Division of Biostatistics, Kalinga Institute of Medical Sciences, Bhubaneswar, Odisha; Department of Biostatistics, All India Institute of Medical Sciences, New Delhi, India.
Department of Surgical Oncology, BRA Institute Rotary Cancer Hospital, All India Institute of Medical Sciences, New Delhi, India.
J Cancer Res Ther. 2021 Jul-Sep;17(4):982-987. doi: 10.4103/jcrt.JCRT_49_19.
While analyzing locoregional recurrences (LRRs), it is necessary to consider distant metastasis as a competing event.
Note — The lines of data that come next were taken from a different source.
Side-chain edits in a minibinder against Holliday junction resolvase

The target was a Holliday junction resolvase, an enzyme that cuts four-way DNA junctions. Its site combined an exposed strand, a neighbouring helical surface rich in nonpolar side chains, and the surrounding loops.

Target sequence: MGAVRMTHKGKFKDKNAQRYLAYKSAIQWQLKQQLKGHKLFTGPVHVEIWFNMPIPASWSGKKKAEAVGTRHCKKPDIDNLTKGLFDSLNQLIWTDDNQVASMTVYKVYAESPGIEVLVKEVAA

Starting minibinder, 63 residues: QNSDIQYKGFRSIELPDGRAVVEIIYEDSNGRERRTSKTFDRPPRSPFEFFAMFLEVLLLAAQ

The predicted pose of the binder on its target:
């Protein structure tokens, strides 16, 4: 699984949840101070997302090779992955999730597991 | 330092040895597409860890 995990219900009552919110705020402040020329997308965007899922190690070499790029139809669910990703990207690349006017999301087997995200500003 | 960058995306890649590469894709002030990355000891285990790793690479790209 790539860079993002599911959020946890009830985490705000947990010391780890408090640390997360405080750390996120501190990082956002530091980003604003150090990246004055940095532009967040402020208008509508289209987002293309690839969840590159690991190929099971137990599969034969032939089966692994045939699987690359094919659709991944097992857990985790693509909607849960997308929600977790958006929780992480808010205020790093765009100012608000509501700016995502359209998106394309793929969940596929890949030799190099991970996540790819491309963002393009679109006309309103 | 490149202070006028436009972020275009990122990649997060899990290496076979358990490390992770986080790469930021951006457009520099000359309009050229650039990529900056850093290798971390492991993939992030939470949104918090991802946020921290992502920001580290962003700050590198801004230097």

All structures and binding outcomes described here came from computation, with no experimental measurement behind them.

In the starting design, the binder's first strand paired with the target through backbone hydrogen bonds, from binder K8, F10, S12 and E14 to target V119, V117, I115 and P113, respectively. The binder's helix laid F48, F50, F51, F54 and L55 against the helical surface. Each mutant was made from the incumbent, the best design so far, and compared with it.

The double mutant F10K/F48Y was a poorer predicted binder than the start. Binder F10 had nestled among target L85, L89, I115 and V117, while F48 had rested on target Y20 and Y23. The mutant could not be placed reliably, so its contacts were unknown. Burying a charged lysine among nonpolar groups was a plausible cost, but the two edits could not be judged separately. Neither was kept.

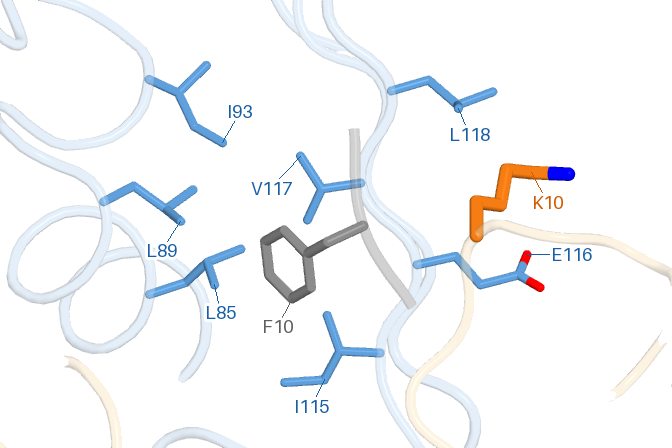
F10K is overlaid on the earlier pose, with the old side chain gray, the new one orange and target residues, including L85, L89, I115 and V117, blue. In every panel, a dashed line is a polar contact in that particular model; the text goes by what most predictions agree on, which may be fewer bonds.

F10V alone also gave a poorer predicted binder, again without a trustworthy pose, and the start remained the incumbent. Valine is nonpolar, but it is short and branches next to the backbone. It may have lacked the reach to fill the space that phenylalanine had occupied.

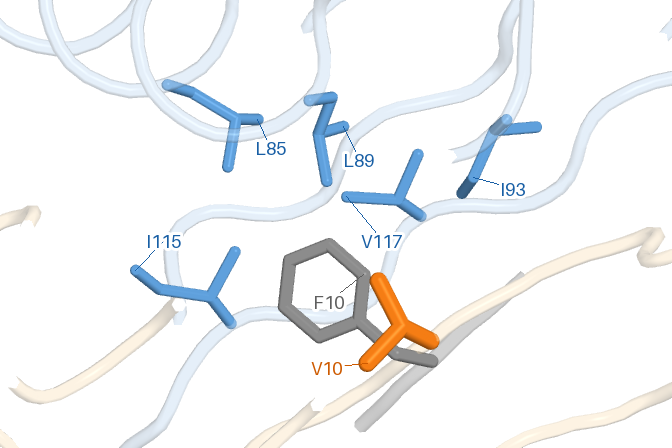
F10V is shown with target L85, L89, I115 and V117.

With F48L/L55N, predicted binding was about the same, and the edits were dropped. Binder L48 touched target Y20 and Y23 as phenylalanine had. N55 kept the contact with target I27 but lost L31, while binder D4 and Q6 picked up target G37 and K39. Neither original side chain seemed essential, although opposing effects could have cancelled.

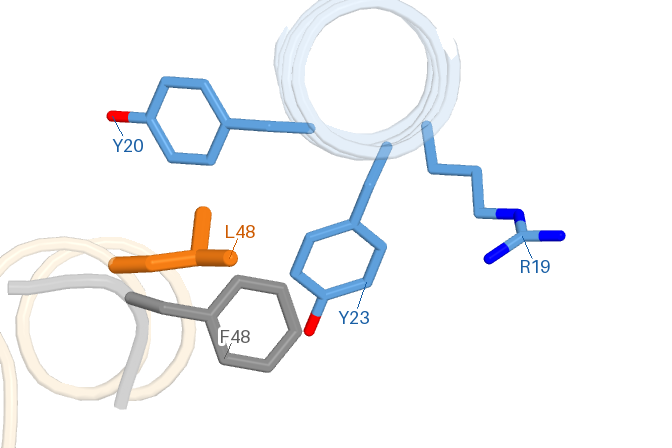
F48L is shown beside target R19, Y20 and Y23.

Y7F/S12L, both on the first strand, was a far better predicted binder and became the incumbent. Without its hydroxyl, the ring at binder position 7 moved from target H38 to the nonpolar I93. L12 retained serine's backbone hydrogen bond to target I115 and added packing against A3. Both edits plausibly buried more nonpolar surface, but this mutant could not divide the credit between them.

Because, later one is more fatal than LRR. It may change ongoing treatment of breast cancer and may alter the chance of LRR. Although some earlier studies assessed the effect of neoadjuvant chemotherapy (NACT) on LRR, they did not use competing risk regression model for it.
To identify the risk factors and predict LRR using competing risk hazard model and to compare them with those using conventional hazard model.
This was a retrospective study from a tertiary care cancer hospital in India.
Data of 2114 breast cancer patients undergoing surgery were used from patient's record files (1993-2014).
Fine and Gray competing risk regression was used to model time from surgery to LRR, considering distant metastasis and death as the competing events. Further, cause-specific Cox regression was used to model time from surgery to LRR without considering competing risk.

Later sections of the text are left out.